His diet is low in dairy, and he spends most of his time indoors.
Exam: widened wrists, rachitic rosary at costochondral junctions, height below 5th centile.
Bloods: Ca²⁺ low, phosphate low, ALP high, vitamin D 12 nmol/L.
👉 Diagnosis: Nutritional rickets.
👉 Management: Vitamin D supplementation, dietary advice, encourage safe sunlight exposure.
Case 2 – Osteomalacia in an Adult 🌙
A 45-year-old woman presents with diffuse bone pain, proximal muscle weakness, and difficulty rising from a chair.
She wears a full-body covering outdoors and avoids sunlight.

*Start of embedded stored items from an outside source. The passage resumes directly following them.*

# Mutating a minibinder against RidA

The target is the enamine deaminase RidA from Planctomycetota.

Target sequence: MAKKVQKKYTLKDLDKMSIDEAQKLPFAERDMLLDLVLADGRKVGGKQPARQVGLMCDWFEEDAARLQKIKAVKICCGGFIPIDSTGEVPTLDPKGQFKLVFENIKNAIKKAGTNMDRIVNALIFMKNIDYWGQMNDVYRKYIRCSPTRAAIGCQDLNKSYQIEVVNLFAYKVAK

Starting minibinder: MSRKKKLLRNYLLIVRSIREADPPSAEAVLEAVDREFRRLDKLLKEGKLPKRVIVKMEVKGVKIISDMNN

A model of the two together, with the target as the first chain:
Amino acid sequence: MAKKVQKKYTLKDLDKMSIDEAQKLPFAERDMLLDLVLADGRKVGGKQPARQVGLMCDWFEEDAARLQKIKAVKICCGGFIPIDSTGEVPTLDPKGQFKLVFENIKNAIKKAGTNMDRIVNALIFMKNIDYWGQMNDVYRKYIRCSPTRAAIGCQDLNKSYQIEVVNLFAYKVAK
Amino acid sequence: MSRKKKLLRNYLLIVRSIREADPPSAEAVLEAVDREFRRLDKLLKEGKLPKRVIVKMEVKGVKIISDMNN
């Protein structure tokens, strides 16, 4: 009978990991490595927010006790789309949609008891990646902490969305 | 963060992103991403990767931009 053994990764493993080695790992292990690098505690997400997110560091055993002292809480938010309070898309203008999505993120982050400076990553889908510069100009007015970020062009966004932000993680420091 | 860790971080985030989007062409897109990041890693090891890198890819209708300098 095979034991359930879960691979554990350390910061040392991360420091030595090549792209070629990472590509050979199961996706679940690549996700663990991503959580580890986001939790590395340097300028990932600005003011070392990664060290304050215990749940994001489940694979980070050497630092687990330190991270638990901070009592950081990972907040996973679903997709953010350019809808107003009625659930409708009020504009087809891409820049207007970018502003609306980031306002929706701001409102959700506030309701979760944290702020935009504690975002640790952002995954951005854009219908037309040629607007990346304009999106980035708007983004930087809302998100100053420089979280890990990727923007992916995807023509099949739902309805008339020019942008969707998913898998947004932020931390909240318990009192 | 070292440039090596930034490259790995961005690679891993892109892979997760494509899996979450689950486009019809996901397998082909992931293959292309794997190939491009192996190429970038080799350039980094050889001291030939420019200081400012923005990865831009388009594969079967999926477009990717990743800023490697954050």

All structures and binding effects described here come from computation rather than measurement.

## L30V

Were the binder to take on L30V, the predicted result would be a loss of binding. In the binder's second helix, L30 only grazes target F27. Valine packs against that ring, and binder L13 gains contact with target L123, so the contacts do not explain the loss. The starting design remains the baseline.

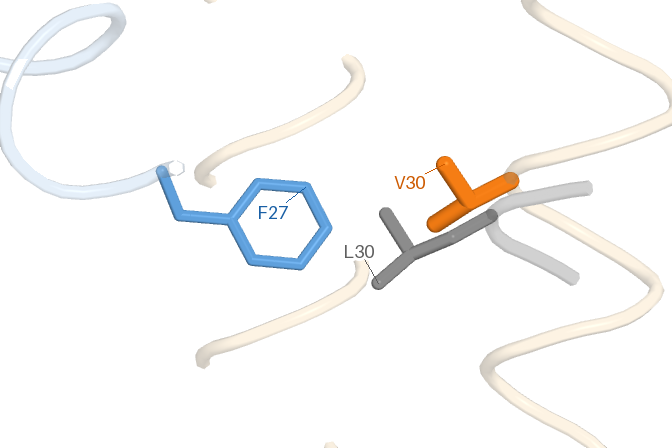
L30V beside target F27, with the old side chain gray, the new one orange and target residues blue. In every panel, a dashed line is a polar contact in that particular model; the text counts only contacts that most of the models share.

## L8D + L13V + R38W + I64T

Exam: waddling gait, bone tenderness over sternum and tibiae.
X-ray: Looser’s zones (pseudofractures).
Bloods: Ca²⁺ low, phosphate low, ALP high, vitamin D 18 nmol/L.
👉 Diagnosis: Osteomalacia due to vitamin D deficiency.
👉 Management: High-dose vitamin D loading (50,000 IU weekly × 8 weeks), maintenance 1000 IU/day, calcium supplementation if dietary intake inadequate.